0 votes
asked by (350 points)

I understand how to go about measuring a two-point correlator with respect to some eigenstate of the Hamiltonian - we simply follow the prescription outlined here . However how would we go about calculating < phi|OP1OP2|psi>, for two different eigenstates |phi> and |psi>? My attempt at the code is

auto op_i = sites.op(opi,i);
auto op_j = sites.op(opj,j);


auto ir = commonIndex(psi1.A(i),psi1.A(i+1),Link);
auto C = psi2.A(i)*op_i*dag(prime(psi1.A(i),Site,ir));

for(int k = i+1; k < j; ++k)
    C *= psi1.A(k);
    C *= dag(prime(psi2.A(k),Link));

C *= psi1.A(j);
C *= op_j;

auto jl = commonIndex(psi2.A(j),psi2.A(j-1),Link);
C *= dag(prime(psi2.A(j),jl,Site));
complex<double> result = C.cplx();
return result;

Similarly to calculate an expectation value of one operator, we take

auto opi = sites.op(op_i,i);
complex<double> result = (dag(prime(psi.A(i),Site))*opi*psi.A(i)).cplx();
return result;

Whereas the matrix element generalization

auto opi = sites.op(op_i,i);
complex<double> result = (dag(prime(psi1.A(i),Site))*opi*psi2.A(i)).cplx();
return result;

does not work.
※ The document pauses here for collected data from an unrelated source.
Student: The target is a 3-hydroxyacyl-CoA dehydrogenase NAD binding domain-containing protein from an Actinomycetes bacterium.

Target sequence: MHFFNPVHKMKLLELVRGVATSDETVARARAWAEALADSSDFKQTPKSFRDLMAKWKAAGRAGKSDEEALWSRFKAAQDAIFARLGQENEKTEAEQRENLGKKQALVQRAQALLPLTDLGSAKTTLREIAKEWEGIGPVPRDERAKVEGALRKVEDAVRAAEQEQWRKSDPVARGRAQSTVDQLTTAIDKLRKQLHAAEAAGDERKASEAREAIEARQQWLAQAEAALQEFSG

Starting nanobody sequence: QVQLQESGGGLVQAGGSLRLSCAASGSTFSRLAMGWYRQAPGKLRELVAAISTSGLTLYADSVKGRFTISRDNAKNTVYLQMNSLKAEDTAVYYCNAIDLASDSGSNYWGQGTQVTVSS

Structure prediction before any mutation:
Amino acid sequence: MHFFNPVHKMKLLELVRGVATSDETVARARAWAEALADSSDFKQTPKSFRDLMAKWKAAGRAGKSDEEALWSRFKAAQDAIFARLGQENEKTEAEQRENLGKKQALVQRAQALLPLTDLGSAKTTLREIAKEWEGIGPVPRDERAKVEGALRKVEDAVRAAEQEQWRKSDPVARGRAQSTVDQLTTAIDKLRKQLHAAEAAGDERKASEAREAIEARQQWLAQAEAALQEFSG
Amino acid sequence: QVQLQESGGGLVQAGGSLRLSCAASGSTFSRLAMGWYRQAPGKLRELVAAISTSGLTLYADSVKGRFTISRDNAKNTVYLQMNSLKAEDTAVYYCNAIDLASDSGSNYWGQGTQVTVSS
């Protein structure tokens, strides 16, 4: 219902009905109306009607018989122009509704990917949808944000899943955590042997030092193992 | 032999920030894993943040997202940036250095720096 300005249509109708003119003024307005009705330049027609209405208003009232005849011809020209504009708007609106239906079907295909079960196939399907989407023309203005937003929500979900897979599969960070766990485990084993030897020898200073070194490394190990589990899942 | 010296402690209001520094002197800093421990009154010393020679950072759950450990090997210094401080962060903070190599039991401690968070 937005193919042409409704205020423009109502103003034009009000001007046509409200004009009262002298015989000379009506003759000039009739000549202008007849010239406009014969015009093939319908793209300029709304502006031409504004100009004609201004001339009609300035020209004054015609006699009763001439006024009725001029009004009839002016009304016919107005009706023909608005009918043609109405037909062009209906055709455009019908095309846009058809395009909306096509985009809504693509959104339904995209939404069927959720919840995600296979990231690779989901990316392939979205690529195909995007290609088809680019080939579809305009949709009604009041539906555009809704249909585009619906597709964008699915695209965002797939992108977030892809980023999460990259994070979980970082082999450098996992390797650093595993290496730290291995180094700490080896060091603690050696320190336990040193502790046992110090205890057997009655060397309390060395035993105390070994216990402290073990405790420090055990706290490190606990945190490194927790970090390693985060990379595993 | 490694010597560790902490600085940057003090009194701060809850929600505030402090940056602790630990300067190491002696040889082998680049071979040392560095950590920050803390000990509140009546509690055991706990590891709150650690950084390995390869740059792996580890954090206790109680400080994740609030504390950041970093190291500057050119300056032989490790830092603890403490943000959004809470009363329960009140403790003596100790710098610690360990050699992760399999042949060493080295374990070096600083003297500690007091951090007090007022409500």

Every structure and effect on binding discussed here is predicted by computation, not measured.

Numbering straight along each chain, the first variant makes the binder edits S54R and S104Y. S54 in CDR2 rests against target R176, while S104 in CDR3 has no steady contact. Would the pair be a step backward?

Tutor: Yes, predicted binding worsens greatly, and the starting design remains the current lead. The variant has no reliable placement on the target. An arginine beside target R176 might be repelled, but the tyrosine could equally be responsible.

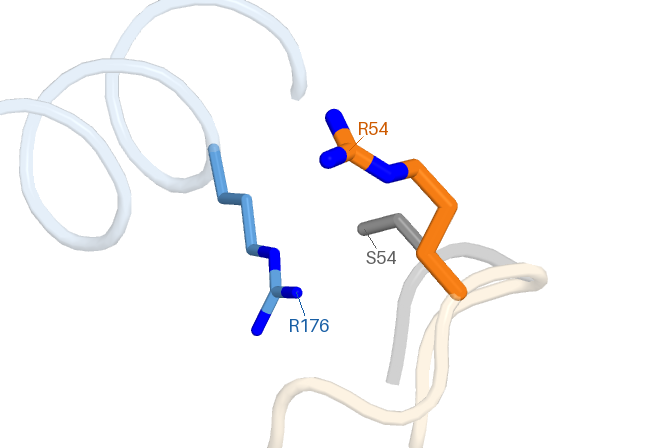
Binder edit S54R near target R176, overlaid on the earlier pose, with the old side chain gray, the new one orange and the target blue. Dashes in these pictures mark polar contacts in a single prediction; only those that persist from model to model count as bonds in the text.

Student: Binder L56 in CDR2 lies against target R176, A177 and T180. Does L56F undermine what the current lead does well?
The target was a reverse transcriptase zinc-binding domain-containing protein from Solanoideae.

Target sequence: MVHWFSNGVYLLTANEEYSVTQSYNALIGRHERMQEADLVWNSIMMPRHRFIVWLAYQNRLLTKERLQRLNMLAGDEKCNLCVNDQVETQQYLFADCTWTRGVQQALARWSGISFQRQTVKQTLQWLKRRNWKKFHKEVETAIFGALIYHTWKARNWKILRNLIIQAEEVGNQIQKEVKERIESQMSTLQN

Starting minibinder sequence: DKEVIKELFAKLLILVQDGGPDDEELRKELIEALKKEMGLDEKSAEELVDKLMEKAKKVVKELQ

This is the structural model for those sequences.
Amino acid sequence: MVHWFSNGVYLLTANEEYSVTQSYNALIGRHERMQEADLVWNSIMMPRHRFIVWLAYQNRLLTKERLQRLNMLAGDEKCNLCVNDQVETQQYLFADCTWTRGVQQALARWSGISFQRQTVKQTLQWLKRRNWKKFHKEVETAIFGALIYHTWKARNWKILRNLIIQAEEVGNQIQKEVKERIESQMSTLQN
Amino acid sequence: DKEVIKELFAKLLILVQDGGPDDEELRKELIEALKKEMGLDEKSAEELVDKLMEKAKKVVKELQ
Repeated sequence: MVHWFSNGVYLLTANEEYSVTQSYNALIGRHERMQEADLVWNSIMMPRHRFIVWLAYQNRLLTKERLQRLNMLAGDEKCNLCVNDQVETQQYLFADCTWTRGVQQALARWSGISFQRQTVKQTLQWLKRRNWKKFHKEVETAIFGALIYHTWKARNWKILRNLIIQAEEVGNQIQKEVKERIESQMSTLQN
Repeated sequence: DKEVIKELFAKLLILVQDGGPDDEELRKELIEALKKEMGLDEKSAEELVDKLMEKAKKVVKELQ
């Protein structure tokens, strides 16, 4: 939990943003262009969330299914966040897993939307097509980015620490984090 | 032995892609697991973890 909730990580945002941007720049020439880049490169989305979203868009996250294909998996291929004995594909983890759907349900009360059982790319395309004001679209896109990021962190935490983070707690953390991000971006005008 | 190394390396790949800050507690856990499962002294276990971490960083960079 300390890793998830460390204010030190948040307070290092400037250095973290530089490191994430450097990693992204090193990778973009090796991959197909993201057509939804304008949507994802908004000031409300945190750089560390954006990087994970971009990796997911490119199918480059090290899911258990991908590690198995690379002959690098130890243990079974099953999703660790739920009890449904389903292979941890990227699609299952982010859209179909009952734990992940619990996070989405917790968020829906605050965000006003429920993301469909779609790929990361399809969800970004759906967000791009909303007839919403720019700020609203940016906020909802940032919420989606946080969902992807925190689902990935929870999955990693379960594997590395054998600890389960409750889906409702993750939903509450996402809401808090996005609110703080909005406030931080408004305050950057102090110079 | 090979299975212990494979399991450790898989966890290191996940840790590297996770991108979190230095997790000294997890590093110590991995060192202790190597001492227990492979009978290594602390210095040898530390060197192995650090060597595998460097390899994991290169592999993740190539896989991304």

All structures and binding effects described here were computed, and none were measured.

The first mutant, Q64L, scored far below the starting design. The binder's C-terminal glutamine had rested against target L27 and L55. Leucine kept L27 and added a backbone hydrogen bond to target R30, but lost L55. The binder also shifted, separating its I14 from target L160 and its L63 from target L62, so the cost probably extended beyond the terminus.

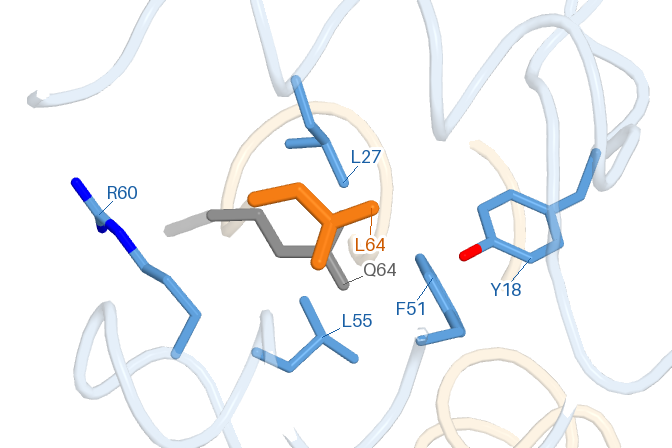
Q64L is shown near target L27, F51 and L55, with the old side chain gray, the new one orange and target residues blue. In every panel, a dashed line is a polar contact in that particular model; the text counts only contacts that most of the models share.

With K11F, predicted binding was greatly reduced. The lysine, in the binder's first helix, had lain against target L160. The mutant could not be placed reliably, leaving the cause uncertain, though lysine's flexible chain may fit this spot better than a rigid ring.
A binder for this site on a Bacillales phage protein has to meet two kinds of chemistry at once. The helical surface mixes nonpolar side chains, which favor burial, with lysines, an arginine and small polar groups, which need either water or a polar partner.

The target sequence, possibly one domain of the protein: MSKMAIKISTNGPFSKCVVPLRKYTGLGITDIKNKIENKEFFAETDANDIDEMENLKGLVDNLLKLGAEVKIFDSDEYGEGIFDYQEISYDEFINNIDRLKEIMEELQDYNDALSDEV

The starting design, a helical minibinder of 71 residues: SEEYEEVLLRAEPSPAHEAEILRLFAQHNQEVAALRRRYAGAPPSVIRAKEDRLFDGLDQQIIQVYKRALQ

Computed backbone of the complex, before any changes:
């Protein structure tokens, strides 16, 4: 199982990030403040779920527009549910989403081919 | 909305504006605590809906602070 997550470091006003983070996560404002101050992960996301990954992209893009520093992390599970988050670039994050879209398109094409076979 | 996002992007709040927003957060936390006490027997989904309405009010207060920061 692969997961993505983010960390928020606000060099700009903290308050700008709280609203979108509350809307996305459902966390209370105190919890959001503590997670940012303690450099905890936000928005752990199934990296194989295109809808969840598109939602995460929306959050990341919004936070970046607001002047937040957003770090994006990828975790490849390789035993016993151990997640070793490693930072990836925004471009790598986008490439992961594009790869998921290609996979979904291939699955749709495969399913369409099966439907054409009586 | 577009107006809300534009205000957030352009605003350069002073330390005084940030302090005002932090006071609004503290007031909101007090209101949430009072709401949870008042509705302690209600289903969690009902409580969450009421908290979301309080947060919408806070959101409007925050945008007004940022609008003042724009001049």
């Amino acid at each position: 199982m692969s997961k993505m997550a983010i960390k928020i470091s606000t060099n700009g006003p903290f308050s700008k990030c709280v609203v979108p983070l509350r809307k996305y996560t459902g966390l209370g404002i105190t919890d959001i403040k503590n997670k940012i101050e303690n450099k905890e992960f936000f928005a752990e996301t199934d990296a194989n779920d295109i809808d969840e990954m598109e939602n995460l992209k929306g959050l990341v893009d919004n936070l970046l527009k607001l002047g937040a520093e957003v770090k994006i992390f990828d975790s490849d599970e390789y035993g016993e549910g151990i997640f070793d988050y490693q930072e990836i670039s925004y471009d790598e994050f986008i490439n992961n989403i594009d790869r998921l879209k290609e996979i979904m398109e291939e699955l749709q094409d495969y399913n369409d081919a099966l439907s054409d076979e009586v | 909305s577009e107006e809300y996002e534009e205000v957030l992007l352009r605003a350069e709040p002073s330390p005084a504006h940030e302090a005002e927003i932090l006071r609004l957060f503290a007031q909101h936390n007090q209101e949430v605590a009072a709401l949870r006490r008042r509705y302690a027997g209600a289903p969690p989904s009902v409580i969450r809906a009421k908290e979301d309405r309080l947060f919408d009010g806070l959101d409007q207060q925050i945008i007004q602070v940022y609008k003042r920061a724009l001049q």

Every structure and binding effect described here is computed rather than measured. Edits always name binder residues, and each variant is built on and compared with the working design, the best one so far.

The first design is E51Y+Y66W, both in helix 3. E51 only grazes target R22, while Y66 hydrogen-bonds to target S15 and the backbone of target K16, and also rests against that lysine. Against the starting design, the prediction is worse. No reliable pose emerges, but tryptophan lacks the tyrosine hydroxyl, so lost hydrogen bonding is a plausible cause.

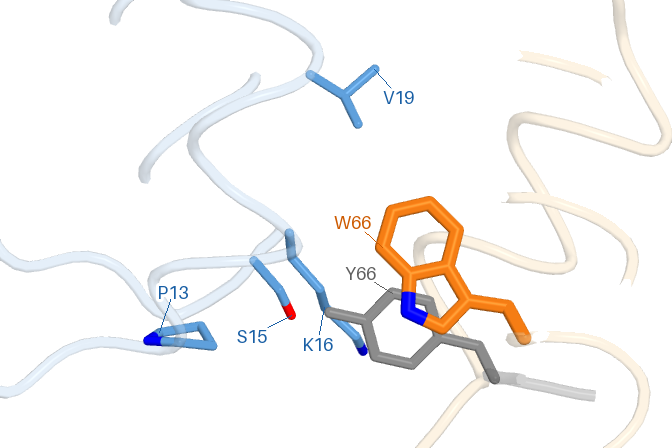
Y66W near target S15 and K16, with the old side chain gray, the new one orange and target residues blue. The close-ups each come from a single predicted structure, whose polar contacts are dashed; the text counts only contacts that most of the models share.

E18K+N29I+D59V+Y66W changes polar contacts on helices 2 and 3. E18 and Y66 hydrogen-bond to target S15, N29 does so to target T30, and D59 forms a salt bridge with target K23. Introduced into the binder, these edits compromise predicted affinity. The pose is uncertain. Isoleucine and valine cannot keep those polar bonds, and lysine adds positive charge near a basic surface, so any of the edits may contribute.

In the case of a two point correlator, I'm told that I need to pass 4 indices to .cplx(), and in the case of the matrix element I'm missing two indices. What am I missing? Thanks!

1 Answer

+1 vote
answered by (70.1k points)
selected by
Best answer

Hi, so you are on the right track; however, because these are two different MPS, they will have in general totally different bond/virtual/link indices. So the trick used in the code formula you based your code on will not work, specifically the part where the code skips over the MPS "A" tensors to the left of site i.

Instead, you will have to contract the two MPS together without using any aspect of their respective self-orthogonality properties.

Here is link to a new code formula I just posted for doing this, in response to your question:

commented by (350 points)
Unbelievable! Exactly what I needed thank you Miles. So say if i is 1, then would my definition of M change to M = psi.A(1)*op_i*dag(prime(phi.A(1),"Link")); ?
commented by (70.1k points)
Almost: you'd need to remove the Link argument from the priming function. (If you don't mind me suggesting, I'd suggest that when you read and develop code like this, that you always draw the associated diagrams.) The reason to remove the Link IndexType from the arguments to prime is that you also want to prime the Site index of that tensor, so that it contracts with the primed site index of op_i.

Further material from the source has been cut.